Queenofthedrivensnow · 27/12/2018 23:49

Looking from another angle they had fully included ds2 in their play. Then there was an accident in every sense of the word which was a little hairy but no harm done in the scheme of things. They didn't hurt ds1 on purpose or even try to. Let it go.

ShesABelter · 27/12/2018 23:55

I have a five almost six year old in a few weeks..id never expect him to safely supervise a three year old. Thats absolutely expecting too much, sorry.

However having said that. My son would be screaming for us if that had happened and I reckon would of cried with guilt (as he has done when he's accidentally hurt his older sister). So he defo seems to lack a bit of empathy I think. Buy maybe kids are all different at developing empathy.

garethsouthgatesmrs · 28/12/2018 00:00

People saying you shouldn't have left them are being unfair in my opinion. They are old enough to be left unsupervised in a safe space for short periods. I leave mine unsupervised to play while i make dinner etc. If my dd(5) is playing with her sister (15mo) I know they can be left to play though i regularly check in. That's not the same as leaving dd "in charge" as they would be in a room I considered baby proof playing together and i would be within earshot. I suppose the difference was the cousin and the change in dynamic.

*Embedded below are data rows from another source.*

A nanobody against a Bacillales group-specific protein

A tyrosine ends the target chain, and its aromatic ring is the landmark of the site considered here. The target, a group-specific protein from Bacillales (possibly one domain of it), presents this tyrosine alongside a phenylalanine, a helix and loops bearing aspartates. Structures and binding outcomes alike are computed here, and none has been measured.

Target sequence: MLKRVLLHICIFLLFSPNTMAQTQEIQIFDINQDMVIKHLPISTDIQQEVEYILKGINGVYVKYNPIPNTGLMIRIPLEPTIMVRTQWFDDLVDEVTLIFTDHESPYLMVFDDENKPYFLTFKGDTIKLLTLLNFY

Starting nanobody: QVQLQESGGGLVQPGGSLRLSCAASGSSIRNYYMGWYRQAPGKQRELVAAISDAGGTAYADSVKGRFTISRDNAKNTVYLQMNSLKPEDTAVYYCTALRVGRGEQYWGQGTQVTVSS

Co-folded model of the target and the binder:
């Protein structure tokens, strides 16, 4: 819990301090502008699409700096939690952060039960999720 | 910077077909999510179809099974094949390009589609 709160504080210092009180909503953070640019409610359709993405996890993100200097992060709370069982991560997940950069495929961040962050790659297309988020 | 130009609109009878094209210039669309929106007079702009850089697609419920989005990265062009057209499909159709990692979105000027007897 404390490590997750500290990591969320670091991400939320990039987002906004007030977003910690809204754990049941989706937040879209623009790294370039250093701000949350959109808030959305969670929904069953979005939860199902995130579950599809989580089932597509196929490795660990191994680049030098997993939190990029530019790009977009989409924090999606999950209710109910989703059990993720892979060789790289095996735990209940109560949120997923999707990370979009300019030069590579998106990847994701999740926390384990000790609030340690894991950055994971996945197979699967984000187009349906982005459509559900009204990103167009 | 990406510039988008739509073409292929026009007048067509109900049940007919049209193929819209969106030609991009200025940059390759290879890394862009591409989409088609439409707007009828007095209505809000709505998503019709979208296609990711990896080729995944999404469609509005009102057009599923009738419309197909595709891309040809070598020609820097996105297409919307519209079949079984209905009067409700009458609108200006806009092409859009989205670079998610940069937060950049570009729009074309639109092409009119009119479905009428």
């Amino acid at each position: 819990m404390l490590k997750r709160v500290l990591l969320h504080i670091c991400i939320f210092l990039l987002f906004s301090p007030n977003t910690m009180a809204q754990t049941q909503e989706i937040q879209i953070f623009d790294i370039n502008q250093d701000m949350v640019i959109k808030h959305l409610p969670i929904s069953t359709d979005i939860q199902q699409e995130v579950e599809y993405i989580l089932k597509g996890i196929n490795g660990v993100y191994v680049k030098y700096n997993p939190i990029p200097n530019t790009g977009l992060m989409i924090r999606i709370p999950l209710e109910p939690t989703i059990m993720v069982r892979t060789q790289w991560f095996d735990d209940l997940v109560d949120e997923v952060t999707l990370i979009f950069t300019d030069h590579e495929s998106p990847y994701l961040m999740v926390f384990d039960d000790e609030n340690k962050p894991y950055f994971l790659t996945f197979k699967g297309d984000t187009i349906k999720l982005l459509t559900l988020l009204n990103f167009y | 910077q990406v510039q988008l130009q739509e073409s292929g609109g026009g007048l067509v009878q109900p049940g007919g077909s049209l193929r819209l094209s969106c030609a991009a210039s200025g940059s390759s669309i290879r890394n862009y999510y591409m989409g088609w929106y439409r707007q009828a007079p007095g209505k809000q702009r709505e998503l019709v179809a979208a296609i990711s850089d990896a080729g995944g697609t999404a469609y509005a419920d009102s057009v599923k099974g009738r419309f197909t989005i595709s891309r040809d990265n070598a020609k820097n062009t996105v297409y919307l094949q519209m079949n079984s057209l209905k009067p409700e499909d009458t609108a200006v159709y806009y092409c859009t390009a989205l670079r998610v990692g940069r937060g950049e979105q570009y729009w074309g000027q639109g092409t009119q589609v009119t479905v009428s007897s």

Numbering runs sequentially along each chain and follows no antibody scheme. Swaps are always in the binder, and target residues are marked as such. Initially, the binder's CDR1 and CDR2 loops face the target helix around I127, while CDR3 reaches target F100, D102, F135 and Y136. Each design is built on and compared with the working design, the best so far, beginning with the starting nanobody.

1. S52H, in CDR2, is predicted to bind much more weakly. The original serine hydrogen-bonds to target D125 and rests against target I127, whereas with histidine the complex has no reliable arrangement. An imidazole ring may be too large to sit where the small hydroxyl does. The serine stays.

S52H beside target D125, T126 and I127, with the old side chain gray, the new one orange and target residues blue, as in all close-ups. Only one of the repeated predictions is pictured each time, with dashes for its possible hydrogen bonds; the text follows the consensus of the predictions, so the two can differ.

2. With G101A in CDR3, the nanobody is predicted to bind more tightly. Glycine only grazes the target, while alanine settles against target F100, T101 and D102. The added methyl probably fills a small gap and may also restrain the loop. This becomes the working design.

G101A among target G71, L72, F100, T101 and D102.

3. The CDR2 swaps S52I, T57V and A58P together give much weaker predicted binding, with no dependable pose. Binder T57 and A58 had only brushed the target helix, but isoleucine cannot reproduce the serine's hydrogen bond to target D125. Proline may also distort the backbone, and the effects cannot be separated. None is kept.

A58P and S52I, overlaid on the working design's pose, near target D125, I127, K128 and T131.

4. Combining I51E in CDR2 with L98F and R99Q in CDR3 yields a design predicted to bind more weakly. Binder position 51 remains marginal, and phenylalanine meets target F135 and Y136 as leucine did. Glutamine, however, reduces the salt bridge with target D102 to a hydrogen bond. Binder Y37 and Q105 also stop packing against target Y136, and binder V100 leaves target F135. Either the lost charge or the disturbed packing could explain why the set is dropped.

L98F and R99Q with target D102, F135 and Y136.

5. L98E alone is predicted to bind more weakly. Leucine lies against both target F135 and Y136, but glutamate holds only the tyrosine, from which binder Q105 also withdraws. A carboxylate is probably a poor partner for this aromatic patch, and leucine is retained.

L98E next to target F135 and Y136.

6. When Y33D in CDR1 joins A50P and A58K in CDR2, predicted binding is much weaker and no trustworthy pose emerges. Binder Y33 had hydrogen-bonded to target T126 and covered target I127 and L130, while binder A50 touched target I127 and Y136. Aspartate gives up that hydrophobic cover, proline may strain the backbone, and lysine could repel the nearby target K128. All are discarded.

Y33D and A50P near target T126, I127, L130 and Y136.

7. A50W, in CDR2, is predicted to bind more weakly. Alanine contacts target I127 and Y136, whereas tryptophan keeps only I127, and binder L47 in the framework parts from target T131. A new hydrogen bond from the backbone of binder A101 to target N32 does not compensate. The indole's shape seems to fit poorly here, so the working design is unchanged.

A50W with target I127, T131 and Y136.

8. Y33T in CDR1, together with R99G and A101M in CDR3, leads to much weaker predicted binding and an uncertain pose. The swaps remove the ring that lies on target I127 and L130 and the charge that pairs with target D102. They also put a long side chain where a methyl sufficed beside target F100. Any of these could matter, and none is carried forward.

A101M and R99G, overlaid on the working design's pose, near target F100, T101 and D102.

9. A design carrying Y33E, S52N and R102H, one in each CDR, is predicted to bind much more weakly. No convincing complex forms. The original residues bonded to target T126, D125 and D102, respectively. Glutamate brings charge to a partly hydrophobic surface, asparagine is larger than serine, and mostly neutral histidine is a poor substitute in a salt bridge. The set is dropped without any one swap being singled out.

HoppingPavlova · 28/12/2018 00:04

Completely normal.

LRDtheFeministDragon · 28/12/2018 00:09

Not true @SnowyPaws5 5yr olds dont feel guilt. They feel shame, embarrassment and worry about being told off. Not guilt, they don't have the empathy skills for guilt yet at that age. It may appear to us as guilt in outward behaviour but it is not - it is learned social cues and behaviour.

I don't think you could ever possibly prove this one way or the other, so it is not sensible to be too absolute.

Personally, I do think small children feel both guilt and empathy, but I don't think it is well ordered.

As I have said, I have a very vivid memory of feeling deep guilt at this age. But, my guilt was for something adults thought was actively shocking - I didn't understand that a serious injury was the bigger deal, and not the politics of a game - and so they did not recognise my guilt.

I still remember exactly how I felt, though. And it was guilt.